Liegt der ermittelte Werte unter 120 mmHg systolisch oder 70 mmHg diastolisch, gilt es für Personen jeden Alters, ihren Arzt beim nächsten Besuch darüber zu informieren (gelb). Den Informationsbogen sollte der Patient dabei mitnehmen und vorzeigen. Liegt der ermittelte Wert zwischen 120 bis 130 mmHg systolisch (bei Über-65-Jährigen 120 bis 140 mmHg) und diastolisch zwischen 70 und 80 mmHg, befindet sich der Patient im grünen Bereich und soll weiterhin selbstständig seinen Blutdruck regelmäßig kontrollieren. Sie sollten zweimal täglich jeweils zweimal hintereinander messen und den Mittelwert dokumentieren, empfiehlt die Deutsche Hochdruckliga.
Fallen der systolische und der diastolische Wert in unterschiedliche Kategorien, soll nach der jeweils höheren Kategorie vorgegangen werden, also rot > gelb > grün.
Manche Blutdruckmessgeräte geben auch einen Hinweis auf Arrhythmien.
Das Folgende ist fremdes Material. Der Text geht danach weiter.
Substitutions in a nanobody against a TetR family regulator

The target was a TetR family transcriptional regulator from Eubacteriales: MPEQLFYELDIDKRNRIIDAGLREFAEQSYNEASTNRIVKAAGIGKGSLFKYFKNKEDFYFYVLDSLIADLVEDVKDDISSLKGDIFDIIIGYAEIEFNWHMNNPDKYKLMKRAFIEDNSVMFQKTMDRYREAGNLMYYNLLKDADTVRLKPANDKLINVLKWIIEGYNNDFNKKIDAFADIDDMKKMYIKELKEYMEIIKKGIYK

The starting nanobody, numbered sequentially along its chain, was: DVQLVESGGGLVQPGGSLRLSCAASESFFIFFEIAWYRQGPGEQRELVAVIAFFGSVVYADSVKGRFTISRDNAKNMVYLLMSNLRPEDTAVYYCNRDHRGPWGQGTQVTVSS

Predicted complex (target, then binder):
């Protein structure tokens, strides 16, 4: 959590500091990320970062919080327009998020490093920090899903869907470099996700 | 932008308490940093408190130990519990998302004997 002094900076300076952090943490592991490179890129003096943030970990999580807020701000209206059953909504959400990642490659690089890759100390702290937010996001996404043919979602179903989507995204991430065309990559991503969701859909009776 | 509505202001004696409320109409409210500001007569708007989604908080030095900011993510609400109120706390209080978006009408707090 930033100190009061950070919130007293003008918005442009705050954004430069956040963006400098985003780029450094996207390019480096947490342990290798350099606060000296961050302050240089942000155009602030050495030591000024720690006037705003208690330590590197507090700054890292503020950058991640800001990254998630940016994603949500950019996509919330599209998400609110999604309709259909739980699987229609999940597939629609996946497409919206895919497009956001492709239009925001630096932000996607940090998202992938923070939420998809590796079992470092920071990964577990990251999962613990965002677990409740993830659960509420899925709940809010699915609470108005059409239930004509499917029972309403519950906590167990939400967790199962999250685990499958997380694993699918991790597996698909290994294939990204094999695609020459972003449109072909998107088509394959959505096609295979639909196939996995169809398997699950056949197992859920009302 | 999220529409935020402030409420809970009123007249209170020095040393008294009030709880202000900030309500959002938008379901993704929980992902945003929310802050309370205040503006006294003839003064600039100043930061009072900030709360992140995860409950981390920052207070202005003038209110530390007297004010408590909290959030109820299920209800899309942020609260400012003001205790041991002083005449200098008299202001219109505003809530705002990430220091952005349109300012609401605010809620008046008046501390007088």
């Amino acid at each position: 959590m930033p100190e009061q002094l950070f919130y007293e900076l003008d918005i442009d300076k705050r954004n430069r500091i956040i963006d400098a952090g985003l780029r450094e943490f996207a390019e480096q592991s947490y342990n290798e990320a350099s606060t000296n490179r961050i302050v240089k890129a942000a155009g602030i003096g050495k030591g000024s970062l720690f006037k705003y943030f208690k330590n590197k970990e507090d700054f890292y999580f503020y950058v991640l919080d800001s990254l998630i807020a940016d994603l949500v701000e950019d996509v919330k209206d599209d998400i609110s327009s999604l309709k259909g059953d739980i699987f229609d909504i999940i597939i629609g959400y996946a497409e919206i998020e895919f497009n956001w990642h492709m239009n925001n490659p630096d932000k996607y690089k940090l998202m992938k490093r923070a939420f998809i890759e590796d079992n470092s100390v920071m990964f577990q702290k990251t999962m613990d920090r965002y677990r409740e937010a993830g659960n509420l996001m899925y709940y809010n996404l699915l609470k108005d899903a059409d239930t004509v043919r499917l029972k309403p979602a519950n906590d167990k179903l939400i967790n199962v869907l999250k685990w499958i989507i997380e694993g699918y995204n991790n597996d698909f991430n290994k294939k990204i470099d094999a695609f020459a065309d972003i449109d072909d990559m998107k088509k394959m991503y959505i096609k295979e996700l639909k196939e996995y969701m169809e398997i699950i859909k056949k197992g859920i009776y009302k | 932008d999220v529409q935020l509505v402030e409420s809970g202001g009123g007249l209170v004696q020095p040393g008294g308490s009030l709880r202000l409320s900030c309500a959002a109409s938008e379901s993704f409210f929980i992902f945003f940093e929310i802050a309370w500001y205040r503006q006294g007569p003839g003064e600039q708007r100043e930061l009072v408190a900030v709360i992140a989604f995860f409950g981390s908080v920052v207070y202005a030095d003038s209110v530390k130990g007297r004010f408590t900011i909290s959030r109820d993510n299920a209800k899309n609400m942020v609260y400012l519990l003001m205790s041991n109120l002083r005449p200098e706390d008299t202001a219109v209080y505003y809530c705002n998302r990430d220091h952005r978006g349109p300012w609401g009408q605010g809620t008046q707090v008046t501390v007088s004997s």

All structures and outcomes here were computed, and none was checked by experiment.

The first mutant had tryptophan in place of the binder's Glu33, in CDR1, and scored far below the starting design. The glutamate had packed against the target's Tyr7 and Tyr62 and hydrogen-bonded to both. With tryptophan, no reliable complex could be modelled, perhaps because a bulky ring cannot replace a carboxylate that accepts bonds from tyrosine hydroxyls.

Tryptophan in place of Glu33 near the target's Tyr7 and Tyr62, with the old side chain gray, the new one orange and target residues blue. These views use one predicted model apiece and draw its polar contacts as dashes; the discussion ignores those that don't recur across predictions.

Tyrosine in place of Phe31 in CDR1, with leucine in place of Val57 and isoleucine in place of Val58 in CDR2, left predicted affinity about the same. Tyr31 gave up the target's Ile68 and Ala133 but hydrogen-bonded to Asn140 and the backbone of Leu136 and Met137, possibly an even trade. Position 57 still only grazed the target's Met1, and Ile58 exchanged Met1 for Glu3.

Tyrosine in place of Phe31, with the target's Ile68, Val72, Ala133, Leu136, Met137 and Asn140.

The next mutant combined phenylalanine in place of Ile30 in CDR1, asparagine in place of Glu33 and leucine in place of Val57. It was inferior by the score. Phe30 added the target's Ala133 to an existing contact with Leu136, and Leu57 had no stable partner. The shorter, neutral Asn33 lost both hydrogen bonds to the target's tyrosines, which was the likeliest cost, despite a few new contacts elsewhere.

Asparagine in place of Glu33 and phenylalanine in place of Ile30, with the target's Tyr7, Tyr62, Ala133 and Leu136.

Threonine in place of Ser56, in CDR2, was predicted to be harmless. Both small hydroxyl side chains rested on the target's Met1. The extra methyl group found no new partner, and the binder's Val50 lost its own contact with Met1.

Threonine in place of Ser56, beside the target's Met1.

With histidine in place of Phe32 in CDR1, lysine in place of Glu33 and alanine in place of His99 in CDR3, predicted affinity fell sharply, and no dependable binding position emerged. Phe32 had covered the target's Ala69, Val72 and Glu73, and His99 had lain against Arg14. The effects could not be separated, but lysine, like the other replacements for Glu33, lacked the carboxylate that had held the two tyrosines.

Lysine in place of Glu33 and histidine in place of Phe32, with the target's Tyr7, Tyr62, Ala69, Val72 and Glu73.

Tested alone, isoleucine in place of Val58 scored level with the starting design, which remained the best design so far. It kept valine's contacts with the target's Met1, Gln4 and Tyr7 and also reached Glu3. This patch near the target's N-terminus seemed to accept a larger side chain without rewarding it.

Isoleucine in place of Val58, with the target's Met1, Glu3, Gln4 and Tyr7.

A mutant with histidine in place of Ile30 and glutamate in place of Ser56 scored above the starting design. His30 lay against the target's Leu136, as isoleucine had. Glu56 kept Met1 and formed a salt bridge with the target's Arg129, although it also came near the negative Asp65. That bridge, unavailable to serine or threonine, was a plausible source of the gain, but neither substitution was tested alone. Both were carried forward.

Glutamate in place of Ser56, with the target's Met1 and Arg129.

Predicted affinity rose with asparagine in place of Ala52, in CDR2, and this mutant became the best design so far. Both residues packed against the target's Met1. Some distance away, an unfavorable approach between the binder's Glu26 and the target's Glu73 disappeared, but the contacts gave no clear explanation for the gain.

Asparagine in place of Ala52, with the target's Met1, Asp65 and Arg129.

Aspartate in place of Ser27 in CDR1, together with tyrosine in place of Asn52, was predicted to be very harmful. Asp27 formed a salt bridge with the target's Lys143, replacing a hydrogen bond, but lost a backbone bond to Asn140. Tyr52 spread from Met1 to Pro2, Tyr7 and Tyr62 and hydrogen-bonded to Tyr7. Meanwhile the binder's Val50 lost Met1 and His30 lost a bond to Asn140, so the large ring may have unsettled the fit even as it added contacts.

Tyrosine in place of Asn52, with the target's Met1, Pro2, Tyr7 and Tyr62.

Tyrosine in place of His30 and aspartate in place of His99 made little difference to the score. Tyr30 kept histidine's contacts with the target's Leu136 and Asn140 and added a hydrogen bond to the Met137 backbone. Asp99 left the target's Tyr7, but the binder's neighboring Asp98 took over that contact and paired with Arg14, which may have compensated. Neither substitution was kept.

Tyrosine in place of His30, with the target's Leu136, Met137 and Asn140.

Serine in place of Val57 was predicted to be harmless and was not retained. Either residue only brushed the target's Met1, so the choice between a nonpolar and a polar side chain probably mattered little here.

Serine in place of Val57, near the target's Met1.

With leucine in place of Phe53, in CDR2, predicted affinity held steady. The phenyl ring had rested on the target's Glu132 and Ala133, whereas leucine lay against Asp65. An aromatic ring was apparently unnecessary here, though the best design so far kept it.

Ist dies der Fall und dem Betroffenen bislang unbekannt, sollte er das zeitnah (innerhalb von vier Wochen) ärztlich abklären lassen. Ebenfalls sollten Personen mit einem Ruhepuls über 100 Schläge pro Minute an den Arzt verwiesen werden. Ein Blutdruck von höher als 180/110 mmHg stellt einen Notfall dar; der Patient muss sofort zum Arzt.
Eine Evaluation der Informationsbögen Blutdruck an 187 Personen in 17 Apotheken hat gezeigt, dass die Dreifachmessung grundsätzlich möglich ist und von den Teilnehmenden akzeptiert wird. Im Schnitt dauerte es zwölf Minuten pro Teilnehmer. Die Pilotstudie zeigte auch, dass bei bislang unbekanntem Bluthochdruck tatsächlich bei vielen zu hohe Werte gefunden wurden und häufig ein baldiger Arztbesuch empfehlenswert war (16 Prozent der Teilnehmenden ohne bislang bekannter Hypertonie, 55 Prozent der Teilnehmenden mit Diagnose).
Zum Schluss quittiert der Patient die erbrachte Leistung und erhält das Original des Informationsbogens Bluthochdruck. Die Apotheke kann nun ein Musterformular mit dem Sonderkennzeichen SPZN 17716872 bedrucken und abrechnen. Pro standardisierter Risikoerfassung darf sie 11,20 Euro netto abrechnen.